法音師太初心是要這個弟子乖乖聽話,將華山的高明內功悉數給偷出來。黃彩琴誓死不從,她也只是想廢了她的武功。所以哪怕是盛怒之下出手,她也極有分寸。此刻看到黃彩琴身下那一片刺眼的殷紅,她也方寸大亂,懊悔萬分!
“你懷孕啦?”
黃彩琴本來痛不欲生,聽到這個似乎忘記了身體的疼痛,茫然地看著法音師太,木然地問道:“我懷孕啦?”低頭看了看身下的血跡,一把抱住法音師太的腿,連連哀求道:“師傅!師傅!救救我的孩子!你救救我的孩子!”

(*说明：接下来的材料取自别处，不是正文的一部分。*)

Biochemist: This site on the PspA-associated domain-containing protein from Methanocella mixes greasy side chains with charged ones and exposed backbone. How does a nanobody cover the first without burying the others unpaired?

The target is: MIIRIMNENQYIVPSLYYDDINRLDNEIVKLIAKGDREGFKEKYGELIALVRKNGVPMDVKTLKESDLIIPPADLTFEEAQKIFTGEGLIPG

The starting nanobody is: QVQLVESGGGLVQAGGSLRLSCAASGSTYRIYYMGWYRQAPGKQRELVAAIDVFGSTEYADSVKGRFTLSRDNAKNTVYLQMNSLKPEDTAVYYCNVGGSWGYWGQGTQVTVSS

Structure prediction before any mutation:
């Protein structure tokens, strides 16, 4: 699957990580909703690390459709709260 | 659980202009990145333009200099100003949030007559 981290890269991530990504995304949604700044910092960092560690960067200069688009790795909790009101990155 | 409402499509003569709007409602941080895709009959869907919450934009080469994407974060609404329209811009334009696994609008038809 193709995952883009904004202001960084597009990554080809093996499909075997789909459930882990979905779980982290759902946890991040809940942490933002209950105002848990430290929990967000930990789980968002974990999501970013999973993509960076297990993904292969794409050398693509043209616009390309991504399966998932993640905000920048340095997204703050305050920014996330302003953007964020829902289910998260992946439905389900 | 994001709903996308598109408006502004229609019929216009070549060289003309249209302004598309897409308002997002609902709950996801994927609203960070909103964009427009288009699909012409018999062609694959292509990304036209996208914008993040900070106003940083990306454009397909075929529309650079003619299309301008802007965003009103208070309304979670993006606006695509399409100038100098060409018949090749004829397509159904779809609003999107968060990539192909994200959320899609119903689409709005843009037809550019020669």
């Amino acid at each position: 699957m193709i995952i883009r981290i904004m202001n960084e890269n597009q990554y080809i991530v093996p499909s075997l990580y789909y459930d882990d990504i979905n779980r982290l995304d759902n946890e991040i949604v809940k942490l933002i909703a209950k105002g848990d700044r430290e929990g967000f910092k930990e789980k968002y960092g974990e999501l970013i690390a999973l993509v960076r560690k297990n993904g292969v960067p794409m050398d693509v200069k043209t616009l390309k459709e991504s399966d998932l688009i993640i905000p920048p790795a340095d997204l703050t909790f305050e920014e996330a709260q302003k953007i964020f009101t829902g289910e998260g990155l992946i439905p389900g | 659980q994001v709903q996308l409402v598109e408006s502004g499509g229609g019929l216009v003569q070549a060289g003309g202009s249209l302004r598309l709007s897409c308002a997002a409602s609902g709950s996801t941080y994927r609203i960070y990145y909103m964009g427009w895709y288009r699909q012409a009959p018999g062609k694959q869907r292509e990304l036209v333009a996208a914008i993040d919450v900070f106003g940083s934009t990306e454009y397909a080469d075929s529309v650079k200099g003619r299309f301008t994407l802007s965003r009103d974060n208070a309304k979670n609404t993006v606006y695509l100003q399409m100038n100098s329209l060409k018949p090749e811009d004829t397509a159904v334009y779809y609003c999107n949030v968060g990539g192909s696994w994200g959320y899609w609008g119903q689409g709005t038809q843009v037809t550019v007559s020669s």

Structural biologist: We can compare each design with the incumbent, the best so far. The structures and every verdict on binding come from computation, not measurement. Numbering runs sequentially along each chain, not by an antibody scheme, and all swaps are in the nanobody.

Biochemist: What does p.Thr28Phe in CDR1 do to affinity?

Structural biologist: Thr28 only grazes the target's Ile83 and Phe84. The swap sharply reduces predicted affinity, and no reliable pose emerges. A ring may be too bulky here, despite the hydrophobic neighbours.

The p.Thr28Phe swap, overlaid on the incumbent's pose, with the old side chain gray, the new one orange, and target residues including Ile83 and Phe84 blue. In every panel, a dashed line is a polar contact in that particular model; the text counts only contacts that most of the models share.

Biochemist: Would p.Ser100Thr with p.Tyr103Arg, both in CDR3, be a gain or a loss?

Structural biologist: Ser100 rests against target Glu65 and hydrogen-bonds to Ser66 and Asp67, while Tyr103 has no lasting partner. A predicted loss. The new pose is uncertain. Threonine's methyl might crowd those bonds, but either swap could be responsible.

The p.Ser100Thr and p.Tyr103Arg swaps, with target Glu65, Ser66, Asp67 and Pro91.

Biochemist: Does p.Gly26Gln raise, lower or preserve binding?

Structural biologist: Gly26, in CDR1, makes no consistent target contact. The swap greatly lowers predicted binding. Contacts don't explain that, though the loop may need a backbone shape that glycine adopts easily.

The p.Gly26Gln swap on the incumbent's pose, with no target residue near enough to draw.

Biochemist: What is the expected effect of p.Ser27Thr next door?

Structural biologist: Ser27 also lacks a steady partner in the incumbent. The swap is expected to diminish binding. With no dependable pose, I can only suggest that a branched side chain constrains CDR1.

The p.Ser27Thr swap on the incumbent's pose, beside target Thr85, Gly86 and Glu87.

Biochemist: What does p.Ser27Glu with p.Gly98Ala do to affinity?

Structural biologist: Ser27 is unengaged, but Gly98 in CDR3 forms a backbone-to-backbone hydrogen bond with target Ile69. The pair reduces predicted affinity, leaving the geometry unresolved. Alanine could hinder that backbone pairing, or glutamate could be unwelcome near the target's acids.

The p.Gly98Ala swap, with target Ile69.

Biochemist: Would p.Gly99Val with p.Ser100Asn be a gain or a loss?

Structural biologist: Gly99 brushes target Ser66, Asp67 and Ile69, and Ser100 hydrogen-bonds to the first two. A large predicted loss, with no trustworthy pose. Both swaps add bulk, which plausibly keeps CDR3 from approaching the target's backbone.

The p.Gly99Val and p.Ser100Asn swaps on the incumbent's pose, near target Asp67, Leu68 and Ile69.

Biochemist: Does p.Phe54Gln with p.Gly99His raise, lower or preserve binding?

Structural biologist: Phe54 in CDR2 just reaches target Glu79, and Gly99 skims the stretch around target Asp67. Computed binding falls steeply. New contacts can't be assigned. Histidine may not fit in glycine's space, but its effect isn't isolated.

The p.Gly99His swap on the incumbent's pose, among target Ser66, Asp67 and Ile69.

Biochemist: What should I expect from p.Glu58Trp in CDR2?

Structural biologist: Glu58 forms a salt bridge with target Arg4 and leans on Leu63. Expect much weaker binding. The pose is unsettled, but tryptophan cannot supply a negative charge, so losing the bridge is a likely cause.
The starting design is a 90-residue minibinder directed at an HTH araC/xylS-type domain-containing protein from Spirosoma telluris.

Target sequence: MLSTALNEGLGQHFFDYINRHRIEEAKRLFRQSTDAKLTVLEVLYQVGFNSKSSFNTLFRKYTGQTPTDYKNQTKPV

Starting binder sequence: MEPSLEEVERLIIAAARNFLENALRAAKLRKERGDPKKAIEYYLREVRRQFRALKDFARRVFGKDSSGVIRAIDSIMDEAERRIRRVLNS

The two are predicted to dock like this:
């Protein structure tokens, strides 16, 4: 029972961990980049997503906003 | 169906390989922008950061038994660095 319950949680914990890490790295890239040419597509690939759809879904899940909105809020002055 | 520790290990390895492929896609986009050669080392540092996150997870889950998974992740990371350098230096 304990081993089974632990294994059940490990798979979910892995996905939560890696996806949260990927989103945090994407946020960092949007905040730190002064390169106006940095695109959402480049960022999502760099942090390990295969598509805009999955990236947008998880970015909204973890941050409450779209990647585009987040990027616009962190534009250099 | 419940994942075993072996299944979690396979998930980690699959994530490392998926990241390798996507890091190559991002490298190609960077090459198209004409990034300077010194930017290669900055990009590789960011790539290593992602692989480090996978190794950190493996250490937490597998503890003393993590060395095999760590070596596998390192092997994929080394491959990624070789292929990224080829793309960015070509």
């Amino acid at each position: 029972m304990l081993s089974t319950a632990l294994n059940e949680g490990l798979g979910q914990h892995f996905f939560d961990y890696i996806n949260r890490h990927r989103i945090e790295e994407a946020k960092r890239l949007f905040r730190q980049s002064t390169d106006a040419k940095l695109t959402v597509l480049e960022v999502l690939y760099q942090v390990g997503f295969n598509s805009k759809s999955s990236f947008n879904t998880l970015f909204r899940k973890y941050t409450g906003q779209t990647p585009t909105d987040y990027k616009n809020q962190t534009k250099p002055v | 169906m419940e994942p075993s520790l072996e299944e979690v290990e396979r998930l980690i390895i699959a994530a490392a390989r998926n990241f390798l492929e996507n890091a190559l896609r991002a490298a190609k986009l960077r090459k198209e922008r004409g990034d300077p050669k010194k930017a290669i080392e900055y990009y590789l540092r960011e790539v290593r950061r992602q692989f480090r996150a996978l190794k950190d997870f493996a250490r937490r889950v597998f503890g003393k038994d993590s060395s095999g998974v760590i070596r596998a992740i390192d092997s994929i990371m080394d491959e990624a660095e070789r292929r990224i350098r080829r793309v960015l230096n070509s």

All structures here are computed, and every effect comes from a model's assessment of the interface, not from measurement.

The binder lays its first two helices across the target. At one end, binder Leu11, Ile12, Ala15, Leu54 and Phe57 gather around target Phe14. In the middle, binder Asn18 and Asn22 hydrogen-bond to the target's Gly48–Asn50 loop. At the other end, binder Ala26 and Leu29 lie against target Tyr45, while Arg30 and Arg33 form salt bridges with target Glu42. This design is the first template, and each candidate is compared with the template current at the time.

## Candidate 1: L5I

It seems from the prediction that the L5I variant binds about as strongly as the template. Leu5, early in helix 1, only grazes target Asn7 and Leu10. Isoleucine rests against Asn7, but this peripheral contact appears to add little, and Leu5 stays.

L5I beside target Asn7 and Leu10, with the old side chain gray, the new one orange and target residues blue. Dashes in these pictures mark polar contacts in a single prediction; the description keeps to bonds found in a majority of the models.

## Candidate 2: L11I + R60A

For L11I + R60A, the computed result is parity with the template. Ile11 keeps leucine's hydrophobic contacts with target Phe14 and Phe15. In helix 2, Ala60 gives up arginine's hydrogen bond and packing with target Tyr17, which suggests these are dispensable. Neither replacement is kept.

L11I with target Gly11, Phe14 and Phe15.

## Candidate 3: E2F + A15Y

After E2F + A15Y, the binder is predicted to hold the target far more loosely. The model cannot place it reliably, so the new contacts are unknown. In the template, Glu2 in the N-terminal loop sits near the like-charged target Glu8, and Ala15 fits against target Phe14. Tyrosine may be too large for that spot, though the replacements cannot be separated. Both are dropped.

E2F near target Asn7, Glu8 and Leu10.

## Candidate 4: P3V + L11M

黃彩琴狀若瘋癲,只是不住哀求。法音師太探手拿住她的脈門,眉頭緊縮,好半晌方才說道:“晚了!保不住了!”
黃彩琴如遭重錘,頓時委頓在地。
法音師太怔怔地看著這個曾經的愛徒,心中不由懊悔萬分,轉而又變得十分煩躁。
“都怪方澤這個賊子!”
黃彩琴萬念俱灰,口中喃喃念道:“我的孩子……我的孩子……”
“何方鼠輩!擅闖華山!”從不棄領著兩名弟子,看了看渾身鮮血的黃彩琴,一挺長劍便向法音師太刺去。
叢不棄身上紫氣蒸騰,長劍離手如風馳電掣一般射向法音師太。他憂心黃彩琴的傷勢,是以一出手便沒有留情。
法音師太本來就心亂如麻,根本無心戀戰。她見這一劍來勢洶洶,只能強打起精神,將拂塵劃一個圓圈罩住來劍,身子接連后退化解劍身上的勁道。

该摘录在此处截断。